> [WHAT THE TASK REQUIRES]: Which lines in the data below contain the word "contact"? Return each of them.

> [PROVIDED INFORMATION]:
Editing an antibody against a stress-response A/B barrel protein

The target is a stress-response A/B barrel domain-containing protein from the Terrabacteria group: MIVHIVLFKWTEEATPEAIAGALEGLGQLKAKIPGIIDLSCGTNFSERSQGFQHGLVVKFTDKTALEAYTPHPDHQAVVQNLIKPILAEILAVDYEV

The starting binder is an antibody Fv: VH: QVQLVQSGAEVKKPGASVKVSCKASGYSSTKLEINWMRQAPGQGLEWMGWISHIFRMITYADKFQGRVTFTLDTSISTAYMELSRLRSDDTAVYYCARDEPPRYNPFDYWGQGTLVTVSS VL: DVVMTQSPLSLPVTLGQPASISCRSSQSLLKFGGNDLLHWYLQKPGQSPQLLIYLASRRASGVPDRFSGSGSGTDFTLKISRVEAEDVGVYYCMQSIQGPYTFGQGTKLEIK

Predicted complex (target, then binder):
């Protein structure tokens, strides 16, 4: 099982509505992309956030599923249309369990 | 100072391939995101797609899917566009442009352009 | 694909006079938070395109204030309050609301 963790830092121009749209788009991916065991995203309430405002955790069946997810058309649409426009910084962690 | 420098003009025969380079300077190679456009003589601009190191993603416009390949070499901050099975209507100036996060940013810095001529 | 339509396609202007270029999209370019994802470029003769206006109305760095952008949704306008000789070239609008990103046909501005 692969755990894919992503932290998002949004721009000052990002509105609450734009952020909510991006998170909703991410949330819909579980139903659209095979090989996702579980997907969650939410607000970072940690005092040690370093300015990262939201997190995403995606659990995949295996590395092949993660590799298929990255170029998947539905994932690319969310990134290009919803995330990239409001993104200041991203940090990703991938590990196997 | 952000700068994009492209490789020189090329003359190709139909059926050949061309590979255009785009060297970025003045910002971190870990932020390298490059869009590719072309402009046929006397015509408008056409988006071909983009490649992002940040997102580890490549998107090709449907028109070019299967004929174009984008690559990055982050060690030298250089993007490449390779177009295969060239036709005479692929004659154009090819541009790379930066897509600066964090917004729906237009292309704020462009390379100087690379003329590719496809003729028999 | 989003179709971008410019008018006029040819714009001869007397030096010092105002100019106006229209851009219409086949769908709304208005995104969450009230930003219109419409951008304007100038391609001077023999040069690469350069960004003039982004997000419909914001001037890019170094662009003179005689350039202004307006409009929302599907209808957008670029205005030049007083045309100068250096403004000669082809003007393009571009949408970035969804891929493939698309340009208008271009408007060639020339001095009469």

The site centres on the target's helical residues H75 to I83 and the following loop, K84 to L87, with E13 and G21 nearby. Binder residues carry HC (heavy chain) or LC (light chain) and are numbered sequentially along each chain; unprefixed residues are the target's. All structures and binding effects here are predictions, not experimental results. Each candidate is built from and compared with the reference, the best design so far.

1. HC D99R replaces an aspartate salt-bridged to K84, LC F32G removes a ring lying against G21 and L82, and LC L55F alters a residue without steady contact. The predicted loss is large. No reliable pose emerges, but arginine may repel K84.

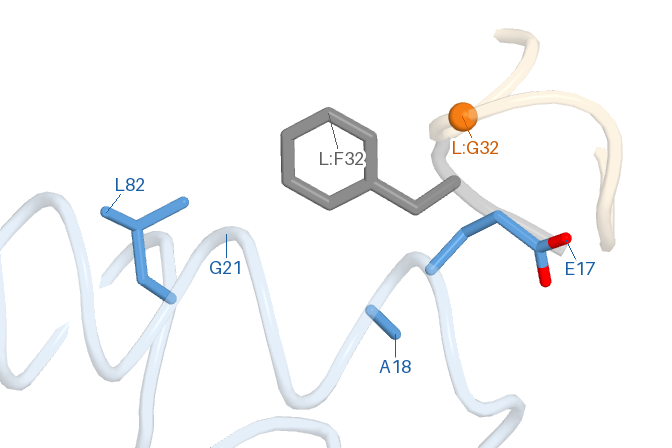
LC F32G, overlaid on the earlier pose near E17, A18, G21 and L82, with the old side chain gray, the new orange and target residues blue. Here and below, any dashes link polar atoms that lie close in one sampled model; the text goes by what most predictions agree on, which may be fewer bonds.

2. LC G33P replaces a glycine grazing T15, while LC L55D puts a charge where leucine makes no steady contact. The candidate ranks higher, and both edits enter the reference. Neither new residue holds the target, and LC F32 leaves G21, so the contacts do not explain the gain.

> [TASK RESULT]:
1. HC D99R replaces an aspartate salt-bridged to K84, LC F32G removes a ring lying against G21 and L82, and LC L55F alters a residue without steady contact. The predicted loss is large. No reliable pose emerges, but arginine may repel K84.
2. LC G33P replaces a glycine grazing T15, while LC L55D puts a charge where leucine makes no steady contact. The candidate ranks higher, and both edits enter the reference. Neither new residue holds the target, and LC F32 leaves G21, so the contacts do not explain the gain.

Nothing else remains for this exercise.